# tutte_polynomial#

tutte_polynomial(G)[source]#

Returns the Tutte polynomial of G

This function computes the Tutte polynomial via an iterative version of the deletion-contraction algorithm.

The Tutte polynomial T_G(x, y) is a fundamental graph polynomial invariant in two variables. It encodes a wide array of information related to the edge-connectivity of a graph; “Many problems about graphs can be reduced to problems of finding and evaluating the Tutte polynomial at certain values” . In fact, every deletion-contraction-expressible feature of a graph is a specialization of the Tutte polynomial  (see Notes for examples).

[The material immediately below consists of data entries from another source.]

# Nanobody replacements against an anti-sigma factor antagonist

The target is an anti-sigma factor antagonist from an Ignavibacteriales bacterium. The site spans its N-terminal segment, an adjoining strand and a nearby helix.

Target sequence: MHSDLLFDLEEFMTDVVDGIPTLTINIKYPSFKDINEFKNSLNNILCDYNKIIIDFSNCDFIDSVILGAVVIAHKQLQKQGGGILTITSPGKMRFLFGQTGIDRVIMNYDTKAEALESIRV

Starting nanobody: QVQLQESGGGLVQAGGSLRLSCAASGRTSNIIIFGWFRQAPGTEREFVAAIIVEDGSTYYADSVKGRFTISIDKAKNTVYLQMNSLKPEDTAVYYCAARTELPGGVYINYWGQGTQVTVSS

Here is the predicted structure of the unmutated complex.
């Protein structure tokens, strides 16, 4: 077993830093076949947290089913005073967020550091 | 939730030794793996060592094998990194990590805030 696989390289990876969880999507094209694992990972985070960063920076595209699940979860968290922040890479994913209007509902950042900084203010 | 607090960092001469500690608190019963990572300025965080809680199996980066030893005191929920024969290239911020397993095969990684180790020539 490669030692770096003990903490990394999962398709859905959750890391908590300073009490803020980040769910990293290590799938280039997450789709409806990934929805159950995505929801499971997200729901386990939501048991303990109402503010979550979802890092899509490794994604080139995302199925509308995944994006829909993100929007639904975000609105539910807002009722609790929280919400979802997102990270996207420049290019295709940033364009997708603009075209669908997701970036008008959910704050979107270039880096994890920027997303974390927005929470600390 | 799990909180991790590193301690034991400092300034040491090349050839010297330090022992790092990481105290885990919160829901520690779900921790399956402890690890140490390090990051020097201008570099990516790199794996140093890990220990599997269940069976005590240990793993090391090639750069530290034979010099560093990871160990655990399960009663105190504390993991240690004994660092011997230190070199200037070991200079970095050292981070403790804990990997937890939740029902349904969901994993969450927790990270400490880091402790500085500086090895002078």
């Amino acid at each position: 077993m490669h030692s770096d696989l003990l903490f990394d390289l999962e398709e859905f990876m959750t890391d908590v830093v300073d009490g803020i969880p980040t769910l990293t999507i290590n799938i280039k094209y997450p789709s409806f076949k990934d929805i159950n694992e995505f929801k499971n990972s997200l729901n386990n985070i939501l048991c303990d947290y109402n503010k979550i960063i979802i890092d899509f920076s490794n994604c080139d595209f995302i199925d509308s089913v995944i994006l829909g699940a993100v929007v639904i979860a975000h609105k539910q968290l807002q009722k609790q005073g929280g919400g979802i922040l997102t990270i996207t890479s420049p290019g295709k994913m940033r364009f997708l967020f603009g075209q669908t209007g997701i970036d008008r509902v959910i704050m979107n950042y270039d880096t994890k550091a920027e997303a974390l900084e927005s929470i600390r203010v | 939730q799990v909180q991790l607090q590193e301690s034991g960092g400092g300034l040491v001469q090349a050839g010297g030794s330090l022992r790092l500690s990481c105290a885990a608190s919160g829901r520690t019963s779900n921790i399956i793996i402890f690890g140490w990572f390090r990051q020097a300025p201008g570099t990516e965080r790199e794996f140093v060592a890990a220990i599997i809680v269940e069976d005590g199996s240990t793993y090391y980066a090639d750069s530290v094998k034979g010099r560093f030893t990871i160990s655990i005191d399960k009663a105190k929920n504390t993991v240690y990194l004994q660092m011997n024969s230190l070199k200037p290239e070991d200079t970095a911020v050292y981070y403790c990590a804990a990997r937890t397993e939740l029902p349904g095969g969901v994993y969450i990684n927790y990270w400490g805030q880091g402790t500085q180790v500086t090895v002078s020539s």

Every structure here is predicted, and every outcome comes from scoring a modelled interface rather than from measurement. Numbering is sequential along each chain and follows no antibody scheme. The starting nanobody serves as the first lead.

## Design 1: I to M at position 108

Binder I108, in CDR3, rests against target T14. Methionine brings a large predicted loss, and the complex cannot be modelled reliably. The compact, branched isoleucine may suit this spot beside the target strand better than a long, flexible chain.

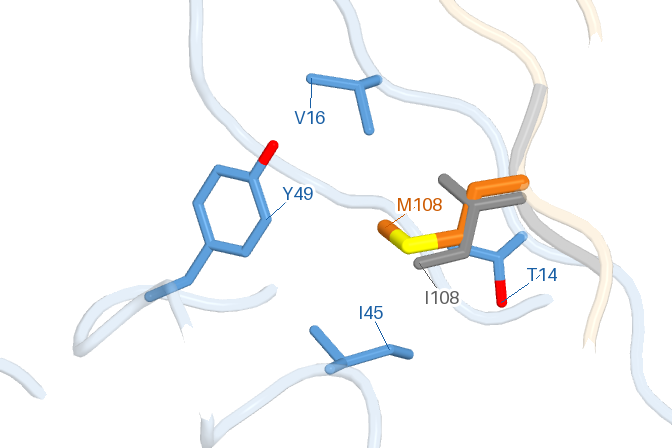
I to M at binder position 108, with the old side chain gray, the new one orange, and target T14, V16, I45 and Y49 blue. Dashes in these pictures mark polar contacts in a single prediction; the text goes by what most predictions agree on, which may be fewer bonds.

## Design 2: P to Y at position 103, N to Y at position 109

There are several equivalent definitions; here are three:

Def 1 (rank-nullity expansion): For G an undirected graph, n(G) the number of vertices of G, E the edge set of G, V the vertex set of G, and c(A) the number of connected components of the graph with vertex set V and edge set A :

$T_G(x, y) = \sum_{A \in E} (x-1)^{c(A) - c(E)} (y-1)^{c(A) + |A| - n(G)}$

Def 2 (spanning tree expansion): Let G be an undirected graph, T a spanning tree of G, and E the edge set of G. Let E have an arbitrary strict linear order L. Let B_e be the unique minimal nonempty edge cut of $$E \setminus T \cup {e}$$. An edge e is internally active with respect to T and L if e is the least edge in B_e according to the linear order L. The internal activity of T (denoted i(T)) is the number of edges in $$E \setminus T$$ that are internally active with respect to T and L. Let P_e be the unique path in $$T \cup {e}$$ whose source and target vertex are the same. An edge e is externally active with respect to T and L if e is the least edge in P_e according to the linear order L. The external activity of T (denoted e(T)) is the number of edges in $$E \setminus T$$ that are externally active with respect to T and L. Then  :

$T_G(x, y) = \sum_{T \text{ a spanning tree of } G} x^{i(T)} y^{e(T)}$

Def 3 (deletion-contraction recurrence): For G an undirected graph, G-e the graph obtained from G by deleting edge e, G/e the graph obtained from G by contracting edge e, k(G) the number of cut-edges of G, and l(G) the number of self-loops of G:

$\begin{split}T_G(x, y) = \begin{cases} x^{k(G)} y^{l(G)}, & \text{if all edges are cut-edges or self-loops} \\ T_{G-e}(x, y) + T_{G/e}(x, y), & \text{otherwise, for an arbitrary edge e not a cut-edge or loop} \end{cases}\end{split}$
Parameters:
GNetworkX graph
Returns:
instance of sympy.core.add.Add

A Sympy expression representing the Tutte polynomial for G.

Notes

Some specializations of the Tutte polynomial:

• T_G(1, 1) counts the number of spanning trees of G

• T_G(1, 2) counts the number of connected spanning subgraphs of G

• T_G(2, 1) counts the number of spanning forests in G

• T_G(0, 2) counts the number of strong orientations of G

• T_G(2, 0) counts the number of acyclic orientations of G

Edge contraction is defined and deletion-contraction is introduced in . Combinatorial meaning of the coefficients is introduced in . Universality, properties, and applications are discussed in .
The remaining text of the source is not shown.